Extracted records:
────────────────

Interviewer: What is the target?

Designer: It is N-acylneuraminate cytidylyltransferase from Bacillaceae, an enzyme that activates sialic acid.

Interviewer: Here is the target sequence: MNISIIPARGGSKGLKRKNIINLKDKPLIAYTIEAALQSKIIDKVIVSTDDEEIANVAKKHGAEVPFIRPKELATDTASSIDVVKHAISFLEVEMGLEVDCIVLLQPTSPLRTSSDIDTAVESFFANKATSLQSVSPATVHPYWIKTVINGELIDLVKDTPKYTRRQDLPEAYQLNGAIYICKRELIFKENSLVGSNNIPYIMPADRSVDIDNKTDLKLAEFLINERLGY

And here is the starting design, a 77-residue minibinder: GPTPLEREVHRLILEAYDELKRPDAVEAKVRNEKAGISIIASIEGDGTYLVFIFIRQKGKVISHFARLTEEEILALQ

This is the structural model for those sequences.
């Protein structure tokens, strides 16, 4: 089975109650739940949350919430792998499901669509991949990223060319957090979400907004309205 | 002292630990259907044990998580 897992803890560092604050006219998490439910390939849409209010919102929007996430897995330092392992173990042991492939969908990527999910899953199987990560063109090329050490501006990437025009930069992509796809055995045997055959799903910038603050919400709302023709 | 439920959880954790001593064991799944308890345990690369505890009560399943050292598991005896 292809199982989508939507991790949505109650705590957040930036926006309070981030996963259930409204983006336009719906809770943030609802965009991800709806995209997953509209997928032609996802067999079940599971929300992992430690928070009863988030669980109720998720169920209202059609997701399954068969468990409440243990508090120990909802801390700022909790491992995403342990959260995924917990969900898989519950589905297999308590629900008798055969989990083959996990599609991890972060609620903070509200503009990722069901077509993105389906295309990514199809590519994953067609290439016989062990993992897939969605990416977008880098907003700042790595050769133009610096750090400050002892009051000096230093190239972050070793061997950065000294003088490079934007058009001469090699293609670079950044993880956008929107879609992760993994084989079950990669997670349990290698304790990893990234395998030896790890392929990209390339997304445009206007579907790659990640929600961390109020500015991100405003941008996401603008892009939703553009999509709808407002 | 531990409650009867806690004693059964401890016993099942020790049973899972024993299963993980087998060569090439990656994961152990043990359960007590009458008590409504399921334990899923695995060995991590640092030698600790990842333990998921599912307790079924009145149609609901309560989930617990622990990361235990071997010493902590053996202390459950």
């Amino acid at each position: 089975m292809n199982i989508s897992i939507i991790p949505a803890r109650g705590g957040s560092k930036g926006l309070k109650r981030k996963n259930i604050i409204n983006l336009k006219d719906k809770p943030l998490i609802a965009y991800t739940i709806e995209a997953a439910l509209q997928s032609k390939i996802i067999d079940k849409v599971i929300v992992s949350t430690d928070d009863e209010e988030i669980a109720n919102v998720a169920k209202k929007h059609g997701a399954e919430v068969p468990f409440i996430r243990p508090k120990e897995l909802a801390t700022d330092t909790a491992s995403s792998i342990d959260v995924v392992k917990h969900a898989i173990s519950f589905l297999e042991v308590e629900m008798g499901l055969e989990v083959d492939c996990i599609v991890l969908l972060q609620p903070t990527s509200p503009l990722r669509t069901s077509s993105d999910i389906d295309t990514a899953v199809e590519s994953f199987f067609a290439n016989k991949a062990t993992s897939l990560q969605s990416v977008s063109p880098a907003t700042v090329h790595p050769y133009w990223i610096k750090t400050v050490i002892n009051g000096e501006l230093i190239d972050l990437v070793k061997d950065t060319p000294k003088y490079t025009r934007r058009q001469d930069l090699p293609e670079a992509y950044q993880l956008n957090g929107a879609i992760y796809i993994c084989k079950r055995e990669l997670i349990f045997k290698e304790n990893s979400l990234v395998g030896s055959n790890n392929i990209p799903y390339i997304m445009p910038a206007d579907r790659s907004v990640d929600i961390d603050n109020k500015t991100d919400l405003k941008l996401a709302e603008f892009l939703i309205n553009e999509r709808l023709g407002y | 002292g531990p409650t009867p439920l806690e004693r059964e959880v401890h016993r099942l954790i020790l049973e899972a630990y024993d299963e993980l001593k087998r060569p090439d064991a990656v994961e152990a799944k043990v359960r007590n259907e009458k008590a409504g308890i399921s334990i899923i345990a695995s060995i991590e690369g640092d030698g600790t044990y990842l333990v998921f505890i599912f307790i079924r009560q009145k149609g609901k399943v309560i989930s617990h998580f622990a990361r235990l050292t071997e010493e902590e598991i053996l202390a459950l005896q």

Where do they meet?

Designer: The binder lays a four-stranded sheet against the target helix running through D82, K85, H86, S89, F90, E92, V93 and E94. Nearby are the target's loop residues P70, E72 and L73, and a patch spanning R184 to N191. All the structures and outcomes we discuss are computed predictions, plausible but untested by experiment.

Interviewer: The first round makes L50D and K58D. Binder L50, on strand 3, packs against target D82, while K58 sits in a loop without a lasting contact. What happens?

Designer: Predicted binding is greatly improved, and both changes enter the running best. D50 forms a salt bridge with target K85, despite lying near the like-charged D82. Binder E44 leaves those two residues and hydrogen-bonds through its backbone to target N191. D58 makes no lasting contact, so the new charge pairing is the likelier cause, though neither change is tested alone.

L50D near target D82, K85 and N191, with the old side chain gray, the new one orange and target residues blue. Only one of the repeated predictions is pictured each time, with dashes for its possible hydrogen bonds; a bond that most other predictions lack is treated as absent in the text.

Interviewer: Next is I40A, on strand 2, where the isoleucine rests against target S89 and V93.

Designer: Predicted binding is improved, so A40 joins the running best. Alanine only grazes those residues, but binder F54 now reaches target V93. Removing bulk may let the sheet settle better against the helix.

────────────────

Each line of the entries above that has the word "binding" is to be copied.

Designer: Predicted binding is greatly improved, and both changes enter the running best. D50 forms a salt bridge with target K85, despite lying near the like-charged D82. Binder E44 leaves those two residues and hydrogen-bonds through its backbone to target N191. D58 makes no lasting contact, so the new charge pairing is the likelier cause, though neither change is tested alone.
Designer: Predicted binding is improved, so A40 joins the running best. Alanine only grazes those residues, but binder F54 now reaches target V93. Removing bulk may let the sheet settle better against the helix.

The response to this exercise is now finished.